See the team’s report on the Dole and Lilja elk herds; click here to learn more about their research.

A nearly four-year research project to better understand the local Roosevelt elk populations on Cow Creek tribal lands is coming to a close, and technicians are excited to report a surprising discovery.

A young female elk who was collared in summer 2019 on a tribal property near Myrtle Creek now permanently lives in Shady Cove, Oregon – over 90 miles away, after traveling the entire way herself for unknown reasons.

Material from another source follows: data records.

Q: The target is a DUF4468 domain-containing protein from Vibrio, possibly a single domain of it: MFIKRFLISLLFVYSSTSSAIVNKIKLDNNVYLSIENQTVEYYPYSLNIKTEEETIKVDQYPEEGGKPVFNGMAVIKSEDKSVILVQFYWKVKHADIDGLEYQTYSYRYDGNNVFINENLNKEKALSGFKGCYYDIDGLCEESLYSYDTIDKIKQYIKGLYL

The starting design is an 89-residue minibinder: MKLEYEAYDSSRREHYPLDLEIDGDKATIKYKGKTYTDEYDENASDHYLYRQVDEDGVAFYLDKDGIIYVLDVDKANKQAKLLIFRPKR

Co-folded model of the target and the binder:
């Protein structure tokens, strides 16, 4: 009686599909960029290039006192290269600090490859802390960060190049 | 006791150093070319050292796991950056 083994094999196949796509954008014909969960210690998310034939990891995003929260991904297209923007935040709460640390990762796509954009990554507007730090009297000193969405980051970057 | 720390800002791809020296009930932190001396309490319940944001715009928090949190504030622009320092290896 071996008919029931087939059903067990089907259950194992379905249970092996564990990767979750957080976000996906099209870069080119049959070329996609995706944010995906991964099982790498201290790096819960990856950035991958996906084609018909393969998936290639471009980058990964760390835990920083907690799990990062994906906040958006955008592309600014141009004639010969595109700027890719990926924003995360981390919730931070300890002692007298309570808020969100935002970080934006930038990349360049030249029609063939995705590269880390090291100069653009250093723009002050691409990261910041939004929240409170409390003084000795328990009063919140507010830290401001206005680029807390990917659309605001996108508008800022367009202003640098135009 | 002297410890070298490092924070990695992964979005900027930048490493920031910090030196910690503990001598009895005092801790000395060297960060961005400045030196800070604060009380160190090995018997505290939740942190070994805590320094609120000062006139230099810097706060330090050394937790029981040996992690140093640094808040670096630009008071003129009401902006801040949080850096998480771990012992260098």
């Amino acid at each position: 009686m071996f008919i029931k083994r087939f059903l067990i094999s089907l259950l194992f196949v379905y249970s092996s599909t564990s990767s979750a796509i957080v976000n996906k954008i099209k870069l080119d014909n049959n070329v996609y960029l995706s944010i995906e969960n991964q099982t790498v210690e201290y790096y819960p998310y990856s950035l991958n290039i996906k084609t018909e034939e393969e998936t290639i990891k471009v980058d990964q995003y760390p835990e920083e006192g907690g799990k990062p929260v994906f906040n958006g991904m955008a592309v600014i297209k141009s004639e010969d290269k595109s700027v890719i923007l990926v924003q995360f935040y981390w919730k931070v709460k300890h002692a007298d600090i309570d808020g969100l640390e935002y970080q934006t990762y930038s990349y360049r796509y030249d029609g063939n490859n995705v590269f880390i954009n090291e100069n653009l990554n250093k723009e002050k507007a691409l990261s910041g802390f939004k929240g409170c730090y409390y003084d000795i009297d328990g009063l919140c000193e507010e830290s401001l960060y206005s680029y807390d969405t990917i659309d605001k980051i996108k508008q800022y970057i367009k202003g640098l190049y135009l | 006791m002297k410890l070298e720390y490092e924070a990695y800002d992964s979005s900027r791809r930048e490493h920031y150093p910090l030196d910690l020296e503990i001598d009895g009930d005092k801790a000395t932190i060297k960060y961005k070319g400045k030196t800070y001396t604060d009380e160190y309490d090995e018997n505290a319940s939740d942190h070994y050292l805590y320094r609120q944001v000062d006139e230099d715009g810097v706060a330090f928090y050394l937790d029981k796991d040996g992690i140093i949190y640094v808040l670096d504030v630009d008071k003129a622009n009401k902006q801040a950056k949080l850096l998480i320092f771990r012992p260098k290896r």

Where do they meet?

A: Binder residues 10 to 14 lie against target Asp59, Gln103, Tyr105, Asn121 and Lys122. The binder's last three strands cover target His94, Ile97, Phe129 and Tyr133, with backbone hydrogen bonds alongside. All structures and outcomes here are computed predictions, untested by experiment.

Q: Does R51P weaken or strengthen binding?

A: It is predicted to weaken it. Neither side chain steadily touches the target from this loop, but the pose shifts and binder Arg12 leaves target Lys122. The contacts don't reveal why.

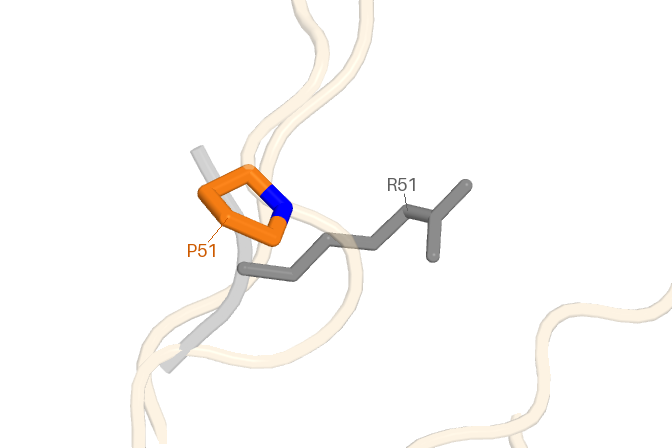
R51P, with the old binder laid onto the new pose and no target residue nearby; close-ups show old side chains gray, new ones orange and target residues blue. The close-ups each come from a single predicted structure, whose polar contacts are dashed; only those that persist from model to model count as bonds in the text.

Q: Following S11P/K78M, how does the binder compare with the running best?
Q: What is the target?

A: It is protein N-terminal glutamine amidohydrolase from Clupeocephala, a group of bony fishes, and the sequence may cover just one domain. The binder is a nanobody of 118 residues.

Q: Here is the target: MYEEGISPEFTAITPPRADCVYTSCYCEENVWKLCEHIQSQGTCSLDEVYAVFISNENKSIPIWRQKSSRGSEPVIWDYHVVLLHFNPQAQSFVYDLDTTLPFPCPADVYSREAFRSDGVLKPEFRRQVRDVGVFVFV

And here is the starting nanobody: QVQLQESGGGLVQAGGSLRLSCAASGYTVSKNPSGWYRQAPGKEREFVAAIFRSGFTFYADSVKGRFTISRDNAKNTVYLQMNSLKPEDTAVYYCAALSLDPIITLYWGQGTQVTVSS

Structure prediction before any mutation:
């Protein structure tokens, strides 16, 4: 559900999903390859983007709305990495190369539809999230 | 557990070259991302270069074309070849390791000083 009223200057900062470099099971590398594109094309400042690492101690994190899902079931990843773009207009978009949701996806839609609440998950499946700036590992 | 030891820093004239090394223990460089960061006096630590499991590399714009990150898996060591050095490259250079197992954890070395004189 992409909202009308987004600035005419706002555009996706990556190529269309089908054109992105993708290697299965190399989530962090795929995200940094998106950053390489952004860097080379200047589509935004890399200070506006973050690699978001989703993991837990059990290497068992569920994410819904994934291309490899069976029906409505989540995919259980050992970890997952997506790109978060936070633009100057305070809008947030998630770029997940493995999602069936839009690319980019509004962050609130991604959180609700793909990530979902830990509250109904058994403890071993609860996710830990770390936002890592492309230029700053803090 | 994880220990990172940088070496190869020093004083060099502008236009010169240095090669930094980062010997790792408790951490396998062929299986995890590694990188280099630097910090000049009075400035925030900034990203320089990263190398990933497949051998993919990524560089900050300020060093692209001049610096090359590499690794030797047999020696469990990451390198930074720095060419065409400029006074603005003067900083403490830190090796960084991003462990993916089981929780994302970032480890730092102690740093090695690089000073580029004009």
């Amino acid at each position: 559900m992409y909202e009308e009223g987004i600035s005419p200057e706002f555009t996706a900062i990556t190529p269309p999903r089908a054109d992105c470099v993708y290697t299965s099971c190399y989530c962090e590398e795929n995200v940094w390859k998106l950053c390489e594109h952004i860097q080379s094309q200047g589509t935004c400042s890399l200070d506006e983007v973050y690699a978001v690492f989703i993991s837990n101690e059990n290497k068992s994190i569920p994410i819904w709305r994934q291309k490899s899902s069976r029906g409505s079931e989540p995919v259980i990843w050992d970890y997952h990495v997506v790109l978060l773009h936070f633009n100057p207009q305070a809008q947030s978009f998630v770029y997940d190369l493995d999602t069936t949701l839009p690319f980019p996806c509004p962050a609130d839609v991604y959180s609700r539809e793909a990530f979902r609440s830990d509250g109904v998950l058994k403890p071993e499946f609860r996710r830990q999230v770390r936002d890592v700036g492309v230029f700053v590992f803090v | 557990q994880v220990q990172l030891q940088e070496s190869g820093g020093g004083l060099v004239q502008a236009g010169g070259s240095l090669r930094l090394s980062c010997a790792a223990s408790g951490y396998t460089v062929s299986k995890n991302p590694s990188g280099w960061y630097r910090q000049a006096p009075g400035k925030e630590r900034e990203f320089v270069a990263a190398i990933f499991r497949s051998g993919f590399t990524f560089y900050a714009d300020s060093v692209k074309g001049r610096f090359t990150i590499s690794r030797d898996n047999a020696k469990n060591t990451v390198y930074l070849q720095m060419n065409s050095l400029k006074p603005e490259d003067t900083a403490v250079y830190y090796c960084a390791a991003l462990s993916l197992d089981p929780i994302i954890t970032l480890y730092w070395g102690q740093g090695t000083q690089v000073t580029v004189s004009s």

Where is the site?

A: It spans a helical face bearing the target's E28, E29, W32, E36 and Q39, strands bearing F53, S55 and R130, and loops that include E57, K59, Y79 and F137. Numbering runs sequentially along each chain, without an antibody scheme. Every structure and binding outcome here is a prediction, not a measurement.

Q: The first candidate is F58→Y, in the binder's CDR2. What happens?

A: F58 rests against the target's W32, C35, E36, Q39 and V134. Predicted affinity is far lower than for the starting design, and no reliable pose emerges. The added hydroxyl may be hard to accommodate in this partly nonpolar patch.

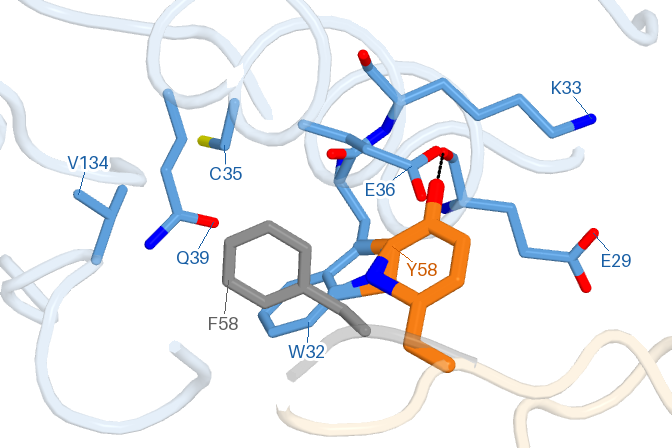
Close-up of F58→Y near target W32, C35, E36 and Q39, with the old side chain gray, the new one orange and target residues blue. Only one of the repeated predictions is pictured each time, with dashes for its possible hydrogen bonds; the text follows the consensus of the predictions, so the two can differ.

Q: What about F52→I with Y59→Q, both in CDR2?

“In scientific terms, she’s a complete anomaly. This is not common behavior,” said Cailey Powell, Cow Creek Wildlife Technician, who has spent years documenting and observing the local herds. “It’s common for bulls to travel long distances to find new harems of individuals but for a young cow of only a year and a half, it’s very uncommon that she travelled that far in less than a month. There’s no rhyme and reason for why she ended up down there.”

The Cow Creek Wildlife Team has collared and tagged 17 Roosevelt elk who live on and around two tribal properties, named the Dole Road property and the Lilja Property. The collars transmit a location data point every couple of hours, informing technicians on where they spend most of their time.

“We see how they’re using the landscape at different times of the day and different times of the year,” said Powell.

The herds are large and very healthy, according to Powell, in part due to the team planting and irrigating a 9-acre field on the Dole Road property in an effort to provide nutritious sources of food year-round.

Tribal youth interns have also played a helpful role in the project, assisting with observation, habitat maintenance and handling the elk when tagging. Because Roosevelt elk are a culturally significant animal for the Cow Creek Tribe, the team hopes the project’s research can continue.

“The Tribe is putting huge efforts into conservation, for our wildlife and our community as a whole,” said Powell.